* **Task**
Below are records with pictures in them. Output exactly the lines from the one with "The first candidate combines" through the one with "The LC N29H", both included, and leave every picture out; give only those lines.

* **Data excerpts**
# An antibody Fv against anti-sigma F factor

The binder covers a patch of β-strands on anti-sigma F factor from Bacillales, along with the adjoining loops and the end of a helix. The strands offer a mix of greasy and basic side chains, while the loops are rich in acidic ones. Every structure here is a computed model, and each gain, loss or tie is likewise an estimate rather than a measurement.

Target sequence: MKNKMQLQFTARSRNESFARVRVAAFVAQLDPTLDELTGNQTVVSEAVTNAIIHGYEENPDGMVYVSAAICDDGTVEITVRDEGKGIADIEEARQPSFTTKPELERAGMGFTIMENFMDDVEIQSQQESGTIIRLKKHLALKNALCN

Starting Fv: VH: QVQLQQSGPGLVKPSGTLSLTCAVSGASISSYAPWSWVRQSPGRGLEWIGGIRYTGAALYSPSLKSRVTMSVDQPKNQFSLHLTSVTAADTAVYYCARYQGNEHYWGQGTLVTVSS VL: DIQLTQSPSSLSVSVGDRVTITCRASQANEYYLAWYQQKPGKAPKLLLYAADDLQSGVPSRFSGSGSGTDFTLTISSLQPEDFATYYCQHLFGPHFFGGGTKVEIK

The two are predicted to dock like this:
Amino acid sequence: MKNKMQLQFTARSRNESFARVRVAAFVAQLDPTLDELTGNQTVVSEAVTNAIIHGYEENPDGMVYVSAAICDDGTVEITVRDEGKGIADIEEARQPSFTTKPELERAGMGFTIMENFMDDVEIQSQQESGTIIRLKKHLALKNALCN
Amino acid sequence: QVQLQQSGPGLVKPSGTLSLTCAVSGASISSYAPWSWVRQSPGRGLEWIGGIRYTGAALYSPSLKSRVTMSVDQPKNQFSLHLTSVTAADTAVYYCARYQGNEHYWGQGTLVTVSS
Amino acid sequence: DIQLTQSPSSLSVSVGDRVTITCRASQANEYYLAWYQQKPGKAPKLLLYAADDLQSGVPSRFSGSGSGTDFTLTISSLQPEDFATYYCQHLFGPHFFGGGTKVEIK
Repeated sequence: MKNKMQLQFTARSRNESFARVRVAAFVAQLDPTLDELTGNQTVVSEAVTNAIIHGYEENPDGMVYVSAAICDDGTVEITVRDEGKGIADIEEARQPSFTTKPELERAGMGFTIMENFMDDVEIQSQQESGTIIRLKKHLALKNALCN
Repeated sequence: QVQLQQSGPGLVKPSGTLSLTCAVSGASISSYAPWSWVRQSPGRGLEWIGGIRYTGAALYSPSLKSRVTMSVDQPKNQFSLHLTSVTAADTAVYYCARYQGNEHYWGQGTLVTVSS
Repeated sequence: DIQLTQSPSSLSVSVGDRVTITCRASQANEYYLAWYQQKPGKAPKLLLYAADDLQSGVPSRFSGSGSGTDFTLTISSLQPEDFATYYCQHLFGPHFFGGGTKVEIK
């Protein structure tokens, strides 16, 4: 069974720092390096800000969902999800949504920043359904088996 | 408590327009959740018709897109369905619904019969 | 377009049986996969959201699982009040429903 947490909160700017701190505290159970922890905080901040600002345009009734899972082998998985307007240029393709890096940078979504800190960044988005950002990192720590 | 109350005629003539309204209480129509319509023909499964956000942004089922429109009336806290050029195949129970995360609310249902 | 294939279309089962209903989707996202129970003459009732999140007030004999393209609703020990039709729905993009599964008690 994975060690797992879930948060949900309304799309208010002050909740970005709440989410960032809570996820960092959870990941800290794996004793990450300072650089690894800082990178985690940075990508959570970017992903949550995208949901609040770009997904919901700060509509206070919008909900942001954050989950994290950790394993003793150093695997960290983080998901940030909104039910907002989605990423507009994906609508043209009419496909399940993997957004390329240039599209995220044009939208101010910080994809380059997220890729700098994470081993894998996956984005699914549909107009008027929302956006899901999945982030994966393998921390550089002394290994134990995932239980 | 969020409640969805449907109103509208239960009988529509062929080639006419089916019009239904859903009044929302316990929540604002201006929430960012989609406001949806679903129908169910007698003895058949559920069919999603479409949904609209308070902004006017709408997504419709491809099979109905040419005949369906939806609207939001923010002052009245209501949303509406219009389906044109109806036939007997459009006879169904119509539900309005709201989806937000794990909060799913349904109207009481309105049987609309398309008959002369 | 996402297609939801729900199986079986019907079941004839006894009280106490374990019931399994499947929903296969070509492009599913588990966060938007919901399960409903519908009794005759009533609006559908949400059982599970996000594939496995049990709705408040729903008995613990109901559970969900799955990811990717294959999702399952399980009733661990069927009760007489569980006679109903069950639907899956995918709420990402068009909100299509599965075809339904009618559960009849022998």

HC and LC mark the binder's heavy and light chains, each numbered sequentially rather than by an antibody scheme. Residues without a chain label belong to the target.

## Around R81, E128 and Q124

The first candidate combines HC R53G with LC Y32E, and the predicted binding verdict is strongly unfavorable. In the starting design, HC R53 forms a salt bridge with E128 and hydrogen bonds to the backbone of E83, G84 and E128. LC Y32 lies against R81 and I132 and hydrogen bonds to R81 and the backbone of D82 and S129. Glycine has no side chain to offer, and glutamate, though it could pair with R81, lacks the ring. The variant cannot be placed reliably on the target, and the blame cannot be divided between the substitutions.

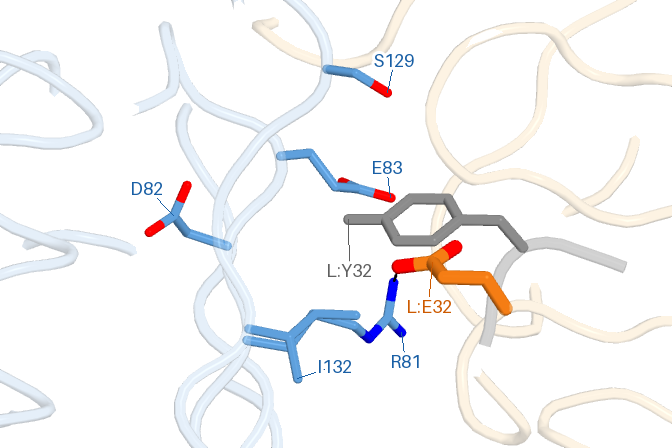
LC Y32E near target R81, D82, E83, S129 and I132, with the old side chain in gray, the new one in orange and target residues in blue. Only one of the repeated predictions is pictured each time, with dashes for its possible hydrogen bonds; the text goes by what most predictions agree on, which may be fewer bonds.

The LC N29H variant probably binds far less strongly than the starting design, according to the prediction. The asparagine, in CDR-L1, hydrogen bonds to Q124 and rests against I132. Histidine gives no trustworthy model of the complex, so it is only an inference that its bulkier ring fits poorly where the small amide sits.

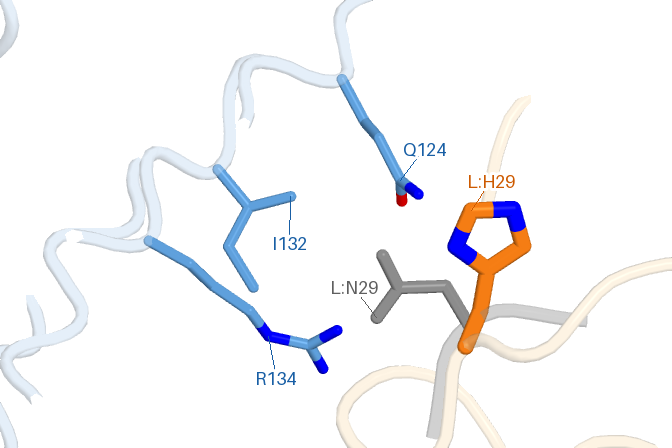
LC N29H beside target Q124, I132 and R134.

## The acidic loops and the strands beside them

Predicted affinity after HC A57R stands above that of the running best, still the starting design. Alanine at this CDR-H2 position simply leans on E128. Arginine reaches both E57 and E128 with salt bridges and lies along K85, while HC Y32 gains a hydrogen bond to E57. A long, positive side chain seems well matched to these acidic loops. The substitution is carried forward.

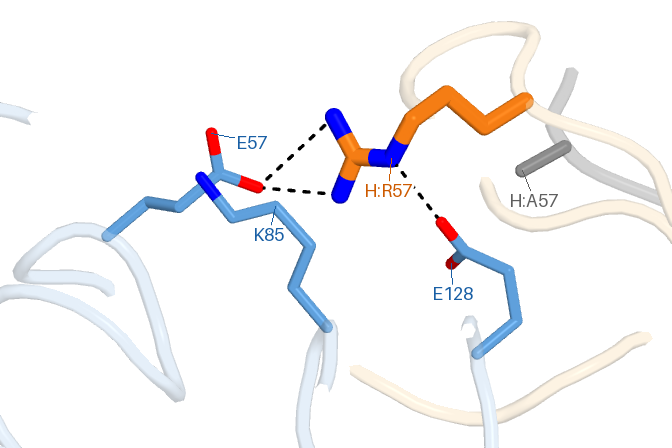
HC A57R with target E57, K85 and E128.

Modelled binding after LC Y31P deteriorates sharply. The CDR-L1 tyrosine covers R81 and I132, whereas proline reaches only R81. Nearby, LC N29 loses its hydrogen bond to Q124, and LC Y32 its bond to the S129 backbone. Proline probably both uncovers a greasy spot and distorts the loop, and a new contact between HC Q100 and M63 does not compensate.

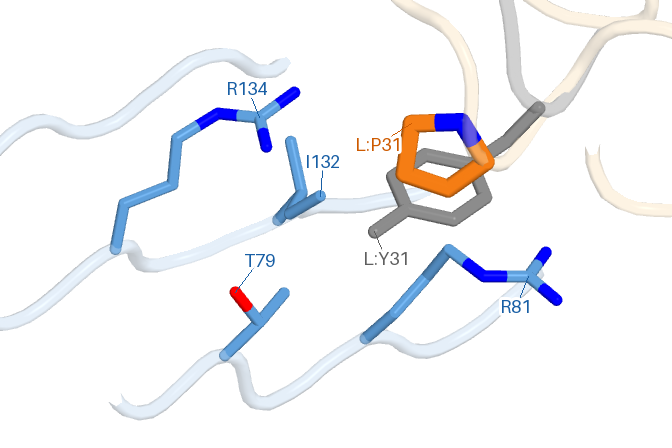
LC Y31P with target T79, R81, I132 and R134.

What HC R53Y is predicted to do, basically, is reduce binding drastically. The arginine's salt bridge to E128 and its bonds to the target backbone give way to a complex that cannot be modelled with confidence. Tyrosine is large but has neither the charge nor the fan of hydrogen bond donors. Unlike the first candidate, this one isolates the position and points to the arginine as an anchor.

* **Exercise result**
The first candidate combines HC R53G with LC Y32E, and the predicted binding verdict is strongly unfavorable. In the starting design, HC R53 forms a salt bridge with E128 and hydrogen bonds to the backbone of E83, G84 and E128. LC Y32 lies against R81 and I132 and hydrogen bonds to R81 and the backbone of D82 and S129. Glycine has no side chain to offer, and glutamate, though it could pair with R81, lacks the ring. The variant cannot be placed reliably on the target, and the blame cannot be divided between the substitutions.

LC Y32E near target R81, D82, E83, S129 and I132, with the old side chain in gray, the new one in orange and target residues in blue. Only one of the repeated predictions is pictured each time, with dashes for its possible hydrogen bonds; the text goes by what most predictions agree on, which may be fewer bonds.

The LC N29H variant probably binds far less strongly than the starting design, according to the prediction. The asparagine, in CDR-L1, hydrogen bonds to Q124 and rests against I132. Histidine gives no trustworthy model of the complex, so it is only an inference that its bulkier ring fits poorly where the small amide sits.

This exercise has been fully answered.